Bacteria evolve resistance to antibiotics by acquiring DNA fragments from their environs and incorporating them into their genomes. This ability is referred to as "competence."
Through a series of observations and lab tests, scientists were able to identify the chain of events that allow bacteria cells to become competent. Once they identified what competence looked like, scientists were able to identify drugs that interfered with the process.
"We collaborated with scientists from Heidelberg, who developed a high-throughput assay to simultaneously test cells for competence and growth," lead study author Arnau Domenech, postdoctoral researcher at the University of Groningen in the Netherlands, said in a news release. "In this assay, 1,366 approved drugs were screened. It turned out that 46 of them blocked the induction of competence, without negatively affecting growth."
Cells can become motivated to evolve defenses against drugs if the drugs cause growth stress. Because the 46 drugs don't negatively impact cell growth, cells of the bacterium Streptococcus pneumoniae didn't develop resistance.

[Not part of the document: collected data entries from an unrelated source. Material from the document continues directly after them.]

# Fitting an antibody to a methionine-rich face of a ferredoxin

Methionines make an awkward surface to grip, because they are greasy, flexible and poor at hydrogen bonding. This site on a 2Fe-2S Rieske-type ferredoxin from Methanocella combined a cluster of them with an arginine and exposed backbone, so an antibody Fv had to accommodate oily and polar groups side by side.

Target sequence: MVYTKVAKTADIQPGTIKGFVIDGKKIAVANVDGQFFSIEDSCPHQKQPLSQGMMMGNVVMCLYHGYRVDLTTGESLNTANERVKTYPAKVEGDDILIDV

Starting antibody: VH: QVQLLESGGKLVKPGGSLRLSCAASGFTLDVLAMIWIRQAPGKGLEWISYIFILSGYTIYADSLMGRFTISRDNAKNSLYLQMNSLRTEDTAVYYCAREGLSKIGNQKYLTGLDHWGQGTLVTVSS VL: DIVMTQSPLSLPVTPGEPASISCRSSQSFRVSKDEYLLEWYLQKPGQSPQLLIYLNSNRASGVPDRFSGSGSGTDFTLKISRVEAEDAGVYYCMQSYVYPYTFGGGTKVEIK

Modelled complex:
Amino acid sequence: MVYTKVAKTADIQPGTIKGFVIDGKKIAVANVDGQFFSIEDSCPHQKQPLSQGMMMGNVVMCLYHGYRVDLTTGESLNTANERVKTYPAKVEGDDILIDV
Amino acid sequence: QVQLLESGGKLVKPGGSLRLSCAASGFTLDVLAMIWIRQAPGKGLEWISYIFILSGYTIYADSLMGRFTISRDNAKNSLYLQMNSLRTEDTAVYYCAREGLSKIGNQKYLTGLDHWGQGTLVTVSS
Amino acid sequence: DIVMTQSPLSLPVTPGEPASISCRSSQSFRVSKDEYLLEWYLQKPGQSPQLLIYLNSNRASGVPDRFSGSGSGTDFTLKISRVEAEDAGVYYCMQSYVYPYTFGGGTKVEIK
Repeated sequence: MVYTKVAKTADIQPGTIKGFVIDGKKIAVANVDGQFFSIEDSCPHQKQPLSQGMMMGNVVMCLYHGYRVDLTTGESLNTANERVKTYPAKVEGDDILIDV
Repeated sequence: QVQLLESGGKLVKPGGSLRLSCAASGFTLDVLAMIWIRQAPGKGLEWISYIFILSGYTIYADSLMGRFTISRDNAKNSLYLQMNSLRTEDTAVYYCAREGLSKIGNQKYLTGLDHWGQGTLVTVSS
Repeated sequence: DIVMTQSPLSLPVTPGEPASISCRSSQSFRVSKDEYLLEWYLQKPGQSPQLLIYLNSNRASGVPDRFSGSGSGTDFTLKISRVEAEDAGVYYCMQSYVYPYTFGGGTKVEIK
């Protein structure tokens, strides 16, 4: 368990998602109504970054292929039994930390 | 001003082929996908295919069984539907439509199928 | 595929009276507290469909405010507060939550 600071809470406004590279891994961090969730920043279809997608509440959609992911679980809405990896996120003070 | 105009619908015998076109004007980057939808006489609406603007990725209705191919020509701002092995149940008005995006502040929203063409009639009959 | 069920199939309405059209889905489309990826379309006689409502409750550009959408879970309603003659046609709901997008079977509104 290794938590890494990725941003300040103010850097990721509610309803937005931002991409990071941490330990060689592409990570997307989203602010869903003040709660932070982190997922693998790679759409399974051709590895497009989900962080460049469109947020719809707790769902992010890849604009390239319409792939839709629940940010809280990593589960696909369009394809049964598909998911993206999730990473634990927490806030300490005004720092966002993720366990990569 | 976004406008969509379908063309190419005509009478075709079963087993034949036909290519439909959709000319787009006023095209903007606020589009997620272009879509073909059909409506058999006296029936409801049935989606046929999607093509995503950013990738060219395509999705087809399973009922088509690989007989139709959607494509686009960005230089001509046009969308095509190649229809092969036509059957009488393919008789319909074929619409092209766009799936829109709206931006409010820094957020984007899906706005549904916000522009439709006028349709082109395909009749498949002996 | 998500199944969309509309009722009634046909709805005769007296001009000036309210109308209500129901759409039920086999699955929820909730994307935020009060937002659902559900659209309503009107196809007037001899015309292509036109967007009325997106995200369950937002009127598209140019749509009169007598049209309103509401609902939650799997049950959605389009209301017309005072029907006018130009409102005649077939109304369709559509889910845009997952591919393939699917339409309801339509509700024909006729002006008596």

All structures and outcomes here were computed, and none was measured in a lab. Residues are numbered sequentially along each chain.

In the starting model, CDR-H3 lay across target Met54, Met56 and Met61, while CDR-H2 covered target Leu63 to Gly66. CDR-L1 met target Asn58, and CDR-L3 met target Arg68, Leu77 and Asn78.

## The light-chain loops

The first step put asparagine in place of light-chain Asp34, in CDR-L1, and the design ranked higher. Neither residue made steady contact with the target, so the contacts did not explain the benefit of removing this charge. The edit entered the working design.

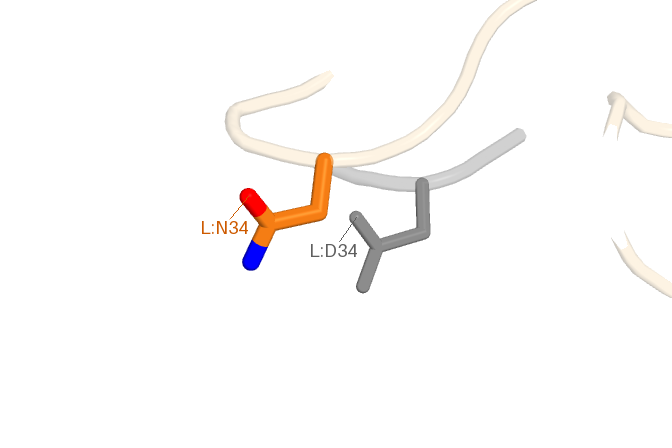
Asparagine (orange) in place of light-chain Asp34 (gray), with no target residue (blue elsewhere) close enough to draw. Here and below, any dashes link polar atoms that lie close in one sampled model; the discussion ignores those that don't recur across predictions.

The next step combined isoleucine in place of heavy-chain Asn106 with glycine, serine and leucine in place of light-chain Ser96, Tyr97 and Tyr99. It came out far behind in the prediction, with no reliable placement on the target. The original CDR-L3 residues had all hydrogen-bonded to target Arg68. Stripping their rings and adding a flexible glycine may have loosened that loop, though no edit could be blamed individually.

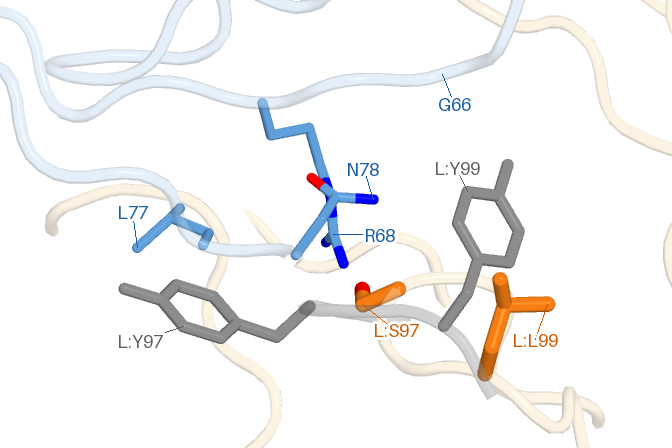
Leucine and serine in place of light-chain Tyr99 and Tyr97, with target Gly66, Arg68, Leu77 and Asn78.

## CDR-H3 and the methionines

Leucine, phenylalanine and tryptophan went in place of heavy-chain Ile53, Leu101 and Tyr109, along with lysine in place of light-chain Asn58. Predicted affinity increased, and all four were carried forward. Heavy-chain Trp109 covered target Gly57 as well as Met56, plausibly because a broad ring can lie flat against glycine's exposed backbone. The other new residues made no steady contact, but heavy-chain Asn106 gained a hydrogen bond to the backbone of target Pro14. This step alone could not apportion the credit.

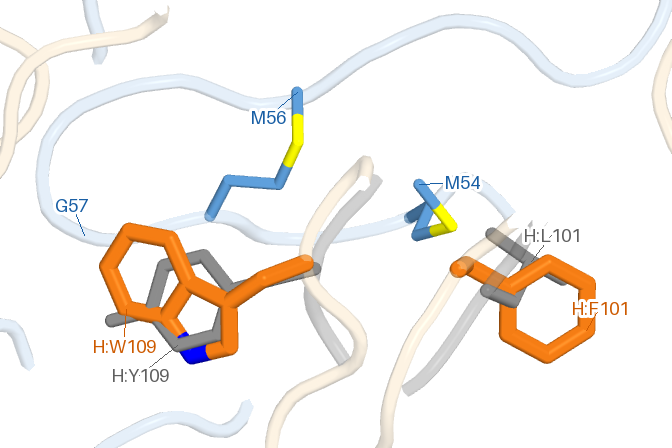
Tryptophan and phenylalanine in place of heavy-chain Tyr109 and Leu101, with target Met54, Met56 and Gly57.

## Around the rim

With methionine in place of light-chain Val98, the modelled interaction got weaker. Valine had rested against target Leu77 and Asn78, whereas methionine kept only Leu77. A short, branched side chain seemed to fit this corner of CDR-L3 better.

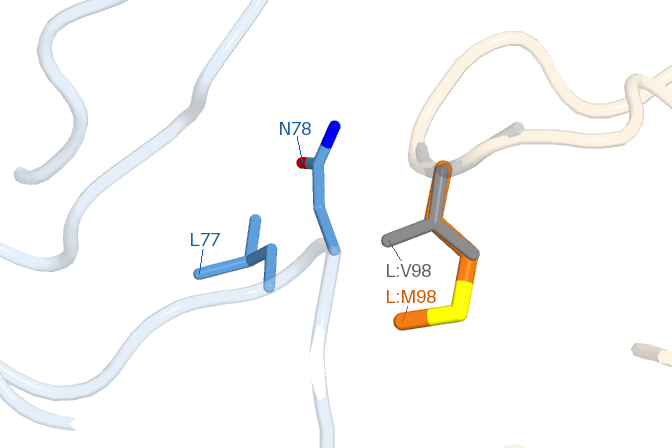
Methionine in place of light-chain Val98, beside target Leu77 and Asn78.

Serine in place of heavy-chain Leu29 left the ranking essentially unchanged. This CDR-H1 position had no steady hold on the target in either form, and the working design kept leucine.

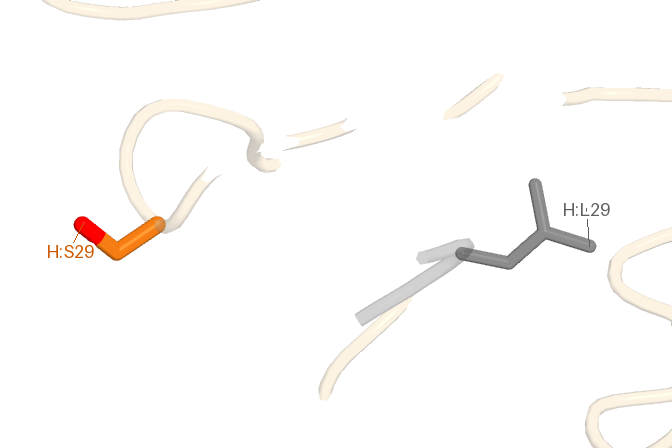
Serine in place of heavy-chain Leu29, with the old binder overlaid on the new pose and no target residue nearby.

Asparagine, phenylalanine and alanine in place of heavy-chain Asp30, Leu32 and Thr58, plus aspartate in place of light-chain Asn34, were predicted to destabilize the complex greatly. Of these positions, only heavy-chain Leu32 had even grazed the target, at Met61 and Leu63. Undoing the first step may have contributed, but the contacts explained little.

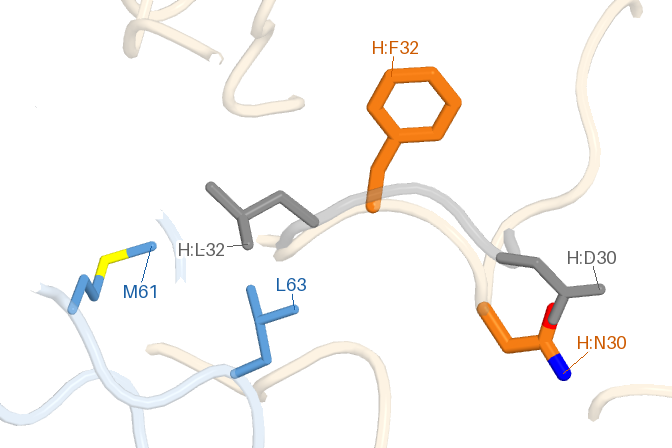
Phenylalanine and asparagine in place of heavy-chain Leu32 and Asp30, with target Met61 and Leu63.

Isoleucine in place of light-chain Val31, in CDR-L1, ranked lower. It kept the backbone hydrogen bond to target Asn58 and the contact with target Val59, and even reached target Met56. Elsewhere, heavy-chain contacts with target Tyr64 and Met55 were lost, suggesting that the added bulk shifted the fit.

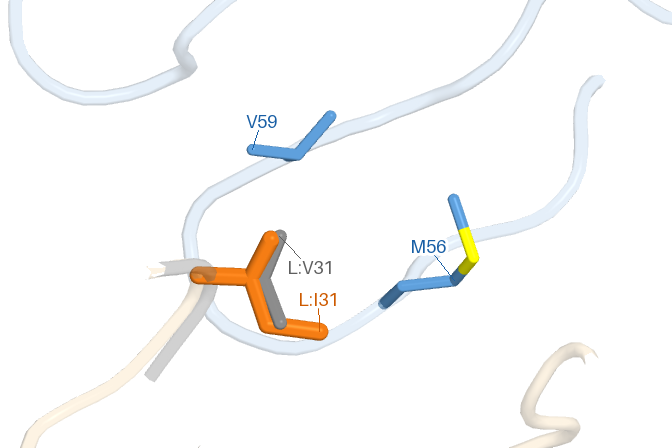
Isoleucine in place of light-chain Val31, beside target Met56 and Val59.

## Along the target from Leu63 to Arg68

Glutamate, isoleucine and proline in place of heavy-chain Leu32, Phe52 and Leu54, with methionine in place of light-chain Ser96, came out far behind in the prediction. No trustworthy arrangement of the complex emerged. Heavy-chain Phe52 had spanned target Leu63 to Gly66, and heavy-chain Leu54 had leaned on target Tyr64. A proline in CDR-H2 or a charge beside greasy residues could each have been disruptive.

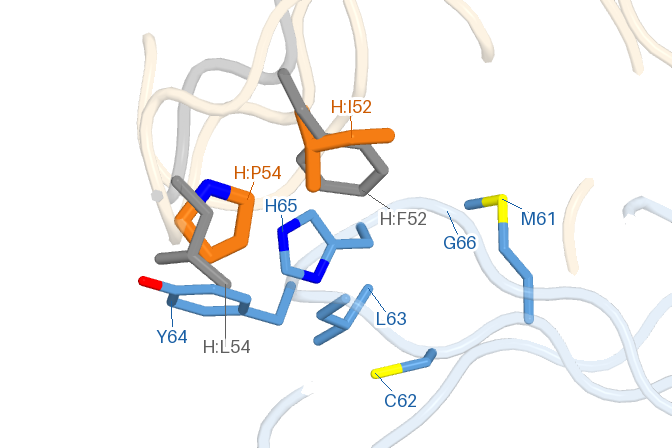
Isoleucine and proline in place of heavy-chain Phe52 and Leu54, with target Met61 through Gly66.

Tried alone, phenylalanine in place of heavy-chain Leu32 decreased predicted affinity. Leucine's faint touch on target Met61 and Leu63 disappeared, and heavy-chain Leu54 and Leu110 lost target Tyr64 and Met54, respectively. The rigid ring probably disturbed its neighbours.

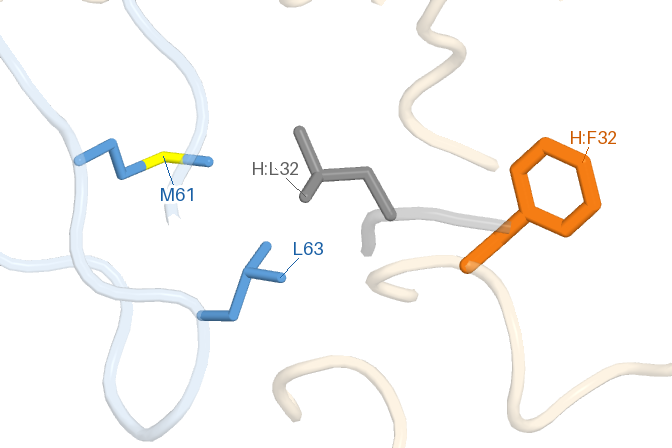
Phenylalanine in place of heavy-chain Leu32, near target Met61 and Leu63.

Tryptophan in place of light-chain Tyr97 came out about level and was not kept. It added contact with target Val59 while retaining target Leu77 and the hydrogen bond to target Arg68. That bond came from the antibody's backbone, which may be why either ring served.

The drugs that prevented competence and didn't inhibit cell growth belonged to two different categories: drugs affecting ion homeostasis and antipsychotics. Further investigation showed that all of the drugs block competence by disrupting the proton-motive force, the electrochemical gradient that propels protons cellular membranes and fuels a variety of cellular processes.
"The result is that the cells fail to secrete a peptide called CSP," said Domenech.
When enough cells secrete CSP, competence genes get activated -- a process known as quorum sensing. By disrupting the proton-motive force, the 46 drugs prevented CSP secretion from crossing the necessary threshold and turning on the competence genes.
"In the lab, we observed that our competence-blocking drugs could prevent the transfer of antibiotic resistance genes to susceptible strains of Streptococcus pneumoniae and we obtained the same results in cultures of human lung epithelial cells," Domenech said.
Scientists got the same promising results when they repeated the lab tests using a mouse model. The research team published the results of their tests this week in the journal Cell Host and Microbe.
Because the proton-motive force is necessary for some vital functions in humans, scientists aren't certain whether drugs are safe for humans. Further testing is needed to determine whether these anti-evolution drugs can help prevent antibiotic resistance in humans without harming cell growth.
"Nevertheless, we discovered a general pathway that we can block to prevent the spread of antibiotic resistance," said Domenech.